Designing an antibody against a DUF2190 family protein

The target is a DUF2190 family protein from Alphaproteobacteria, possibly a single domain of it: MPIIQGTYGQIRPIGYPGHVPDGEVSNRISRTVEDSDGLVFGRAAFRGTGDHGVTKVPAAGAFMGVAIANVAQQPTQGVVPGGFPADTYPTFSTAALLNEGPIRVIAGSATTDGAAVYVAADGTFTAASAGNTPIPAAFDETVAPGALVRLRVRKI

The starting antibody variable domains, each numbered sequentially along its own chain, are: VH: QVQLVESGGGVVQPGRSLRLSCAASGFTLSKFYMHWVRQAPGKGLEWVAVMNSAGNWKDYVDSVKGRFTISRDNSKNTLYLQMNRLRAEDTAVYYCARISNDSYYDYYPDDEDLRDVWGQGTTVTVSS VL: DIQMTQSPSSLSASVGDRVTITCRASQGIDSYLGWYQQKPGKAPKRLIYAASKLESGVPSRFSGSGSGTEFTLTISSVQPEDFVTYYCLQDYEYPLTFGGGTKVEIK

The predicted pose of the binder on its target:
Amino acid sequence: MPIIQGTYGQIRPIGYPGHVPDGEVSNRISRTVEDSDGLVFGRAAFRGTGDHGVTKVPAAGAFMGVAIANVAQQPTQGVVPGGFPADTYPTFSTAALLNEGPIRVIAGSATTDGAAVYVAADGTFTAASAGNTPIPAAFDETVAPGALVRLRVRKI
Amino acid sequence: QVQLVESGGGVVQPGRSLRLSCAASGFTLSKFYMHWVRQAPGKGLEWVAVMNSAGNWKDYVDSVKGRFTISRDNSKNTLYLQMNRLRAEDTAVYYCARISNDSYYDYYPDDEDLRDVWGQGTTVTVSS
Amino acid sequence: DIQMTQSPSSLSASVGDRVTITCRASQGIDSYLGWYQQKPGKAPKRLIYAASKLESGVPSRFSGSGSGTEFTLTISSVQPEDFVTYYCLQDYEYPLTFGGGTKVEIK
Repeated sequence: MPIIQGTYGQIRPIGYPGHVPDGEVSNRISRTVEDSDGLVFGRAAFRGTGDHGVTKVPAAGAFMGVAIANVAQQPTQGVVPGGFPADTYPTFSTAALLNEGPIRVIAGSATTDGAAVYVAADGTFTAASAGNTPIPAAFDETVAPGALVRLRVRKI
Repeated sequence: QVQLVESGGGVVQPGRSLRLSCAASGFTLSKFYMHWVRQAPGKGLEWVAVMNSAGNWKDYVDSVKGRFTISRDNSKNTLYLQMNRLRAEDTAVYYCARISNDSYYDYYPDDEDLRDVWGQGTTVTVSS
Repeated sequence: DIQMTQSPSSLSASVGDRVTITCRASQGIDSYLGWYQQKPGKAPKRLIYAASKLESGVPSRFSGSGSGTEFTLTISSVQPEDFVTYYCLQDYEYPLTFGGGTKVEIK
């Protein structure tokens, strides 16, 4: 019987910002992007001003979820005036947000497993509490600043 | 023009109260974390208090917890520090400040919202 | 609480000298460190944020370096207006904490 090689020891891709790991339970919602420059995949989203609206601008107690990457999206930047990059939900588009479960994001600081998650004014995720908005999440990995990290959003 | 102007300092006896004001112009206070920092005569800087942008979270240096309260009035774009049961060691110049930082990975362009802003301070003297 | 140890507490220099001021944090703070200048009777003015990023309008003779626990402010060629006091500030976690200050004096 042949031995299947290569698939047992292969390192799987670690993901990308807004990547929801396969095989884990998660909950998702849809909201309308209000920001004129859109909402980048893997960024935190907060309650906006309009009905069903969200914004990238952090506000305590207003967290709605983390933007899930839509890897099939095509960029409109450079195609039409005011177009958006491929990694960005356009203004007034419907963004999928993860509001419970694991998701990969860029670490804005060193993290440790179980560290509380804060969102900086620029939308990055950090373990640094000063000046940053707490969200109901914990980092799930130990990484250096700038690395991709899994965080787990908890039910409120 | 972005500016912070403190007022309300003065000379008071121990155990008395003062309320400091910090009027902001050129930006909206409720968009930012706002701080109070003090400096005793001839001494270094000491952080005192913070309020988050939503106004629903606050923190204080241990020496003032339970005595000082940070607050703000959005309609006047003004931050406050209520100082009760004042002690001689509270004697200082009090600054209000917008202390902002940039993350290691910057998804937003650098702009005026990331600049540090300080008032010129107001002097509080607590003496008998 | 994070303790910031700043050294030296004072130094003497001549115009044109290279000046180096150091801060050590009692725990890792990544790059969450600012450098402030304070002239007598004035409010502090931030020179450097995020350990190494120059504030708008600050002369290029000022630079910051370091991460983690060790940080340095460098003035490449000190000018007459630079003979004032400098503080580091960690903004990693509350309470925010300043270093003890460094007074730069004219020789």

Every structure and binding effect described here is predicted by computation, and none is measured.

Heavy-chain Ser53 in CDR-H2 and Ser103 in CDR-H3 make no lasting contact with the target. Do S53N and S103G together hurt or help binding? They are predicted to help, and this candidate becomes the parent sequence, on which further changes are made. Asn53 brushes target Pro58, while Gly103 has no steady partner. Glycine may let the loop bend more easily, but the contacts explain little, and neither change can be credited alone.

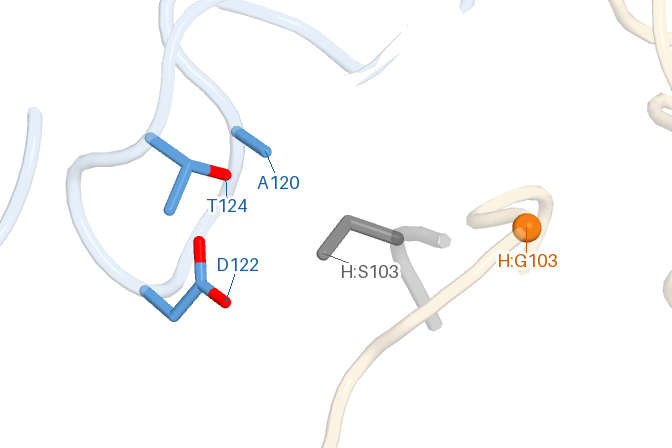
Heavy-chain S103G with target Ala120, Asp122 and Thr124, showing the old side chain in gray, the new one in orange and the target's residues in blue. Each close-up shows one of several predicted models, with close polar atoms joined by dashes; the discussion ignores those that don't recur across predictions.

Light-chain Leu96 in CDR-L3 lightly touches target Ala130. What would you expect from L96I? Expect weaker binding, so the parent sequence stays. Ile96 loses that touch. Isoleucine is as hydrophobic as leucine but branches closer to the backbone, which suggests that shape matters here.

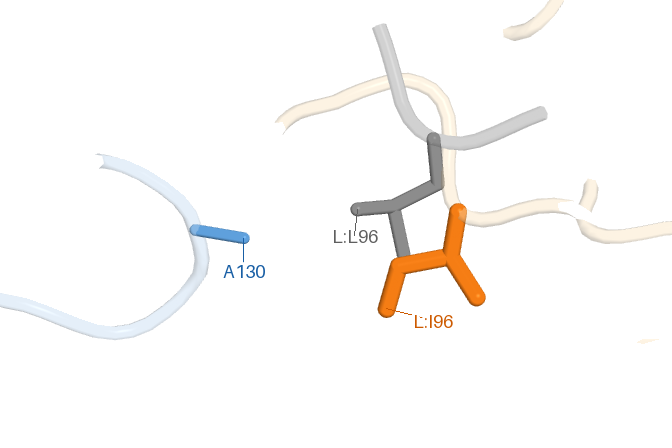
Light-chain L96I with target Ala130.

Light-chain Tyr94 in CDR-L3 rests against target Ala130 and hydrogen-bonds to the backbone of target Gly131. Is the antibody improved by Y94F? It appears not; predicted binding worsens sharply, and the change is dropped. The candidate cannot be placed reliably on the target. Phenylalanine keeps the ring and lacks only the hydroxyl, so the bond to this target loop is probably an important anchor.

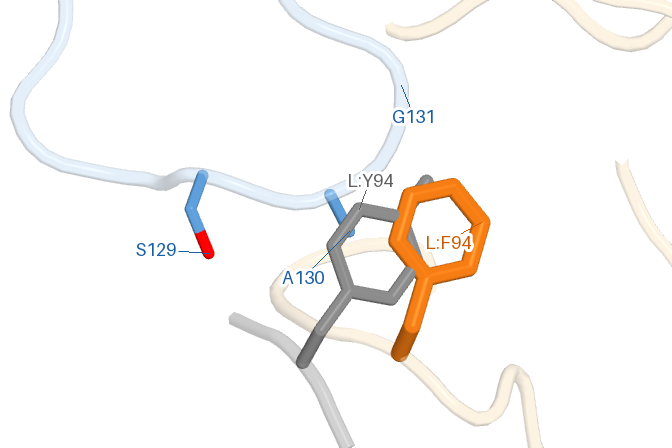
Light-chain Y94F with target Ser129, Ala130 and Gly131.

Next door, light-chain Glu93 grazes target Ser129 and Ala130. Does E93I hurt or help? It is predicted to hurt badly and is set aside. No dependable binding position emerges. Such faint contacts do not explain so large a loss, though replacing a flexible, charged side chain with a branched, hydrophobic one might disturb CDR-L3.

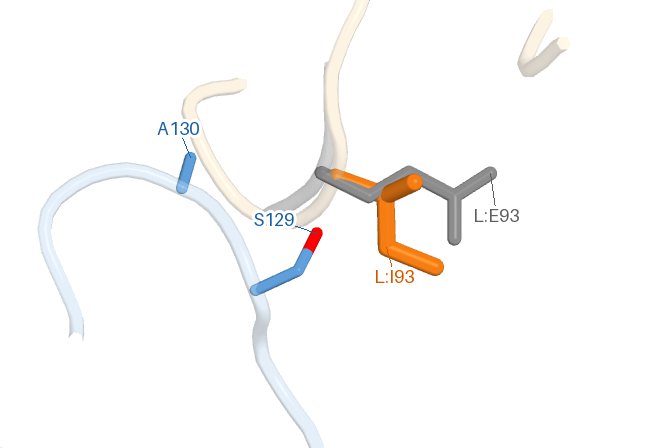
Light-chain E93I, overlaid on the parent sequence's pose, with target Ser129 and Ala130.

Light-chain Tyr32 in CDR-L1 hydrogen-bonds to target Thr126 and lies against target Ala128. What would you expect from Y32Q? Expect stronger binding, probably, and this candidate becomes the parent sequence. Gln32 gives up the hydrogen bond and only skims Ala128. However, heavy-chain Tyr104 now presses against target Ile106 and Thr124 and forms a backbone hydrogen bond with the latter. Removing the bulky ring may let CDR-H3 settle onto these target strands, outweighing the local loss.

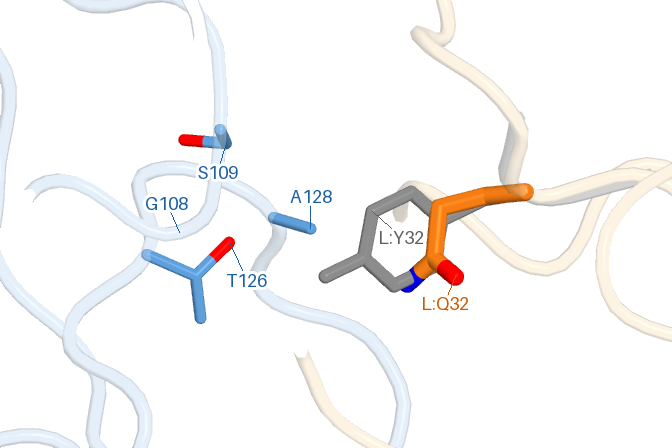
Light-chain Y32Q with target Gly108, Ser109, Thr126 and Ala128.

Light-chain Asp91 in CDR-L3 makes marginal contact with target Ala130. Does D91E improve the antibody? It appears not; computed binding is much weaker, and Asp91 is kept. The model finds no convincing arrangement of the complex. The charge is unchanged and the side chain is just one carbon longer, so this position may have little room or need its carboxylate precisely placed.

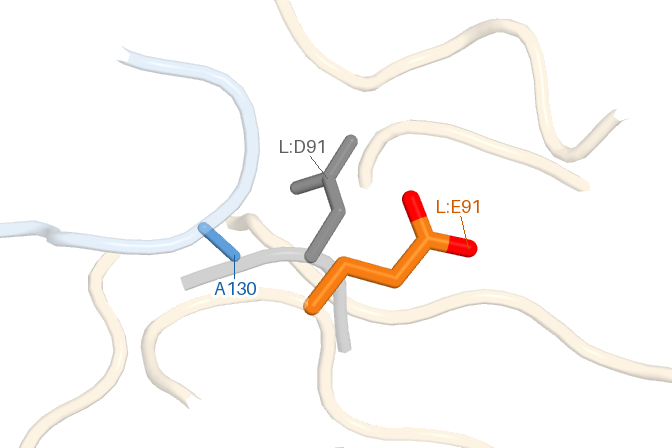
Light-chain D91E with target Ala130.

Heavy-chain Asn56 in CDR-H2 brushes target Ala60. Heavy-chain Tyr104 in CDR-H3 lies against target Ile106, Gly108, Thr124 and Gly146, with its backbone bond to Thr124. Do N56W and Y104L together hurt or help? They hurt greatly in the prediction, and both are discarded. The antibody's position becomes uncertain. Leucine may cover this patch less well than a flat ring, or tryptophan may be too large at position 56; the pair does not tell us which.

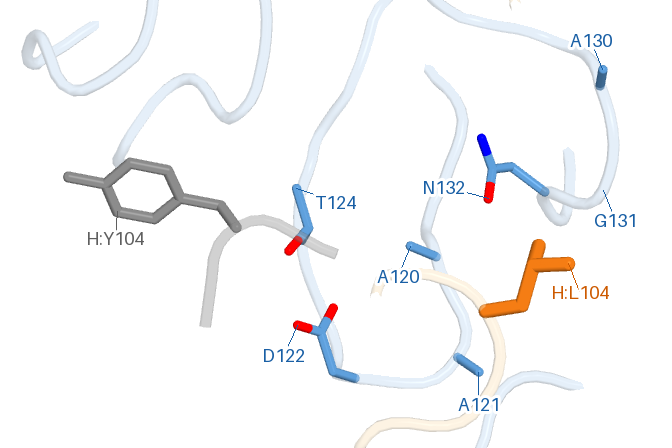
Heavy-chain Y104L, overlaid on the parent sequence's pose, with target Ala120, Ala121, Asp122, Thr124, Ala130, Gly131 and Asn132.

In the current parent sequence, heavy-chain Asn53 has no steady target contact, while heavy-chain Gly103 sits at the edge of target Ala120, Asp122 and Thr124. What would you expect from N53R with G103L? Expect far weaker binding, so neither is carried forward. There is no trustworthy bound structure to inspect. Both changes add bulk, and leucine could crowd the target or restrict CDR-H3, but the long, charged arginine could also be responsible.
------------------------------------------------------------
Work order :: Everything between and including the line above containing "Heavy-chain Ser53 in" and the line containing "Heavy-chain S103G with" should be reproduced exactly, with pictures excluded.

The completed task ::
Heavy-chain Ser53 in CDR-H2 and Ser103 in CDR-H3 make no lasting contact with the target. Do S53N and S103G together hurt or help binding? They are predicted to help, and this candidate becomes the parent sequence, on which further changes are made. Asn53 brushes target Pro58, while Gly103 has no steady partner. Glycine may let the loop bend more easily, but the contacts explain little, and neither change can be credited alone.

Heavy-chain S103G with target Ala120, Asp122 and Thr124, showing the old side chain in gray, the new one in orange and the target's residues in blue. Each close-up shows one of several predicted models, with close polar atoms joined by dashes; the discussion ignores those that don't recur across predictions.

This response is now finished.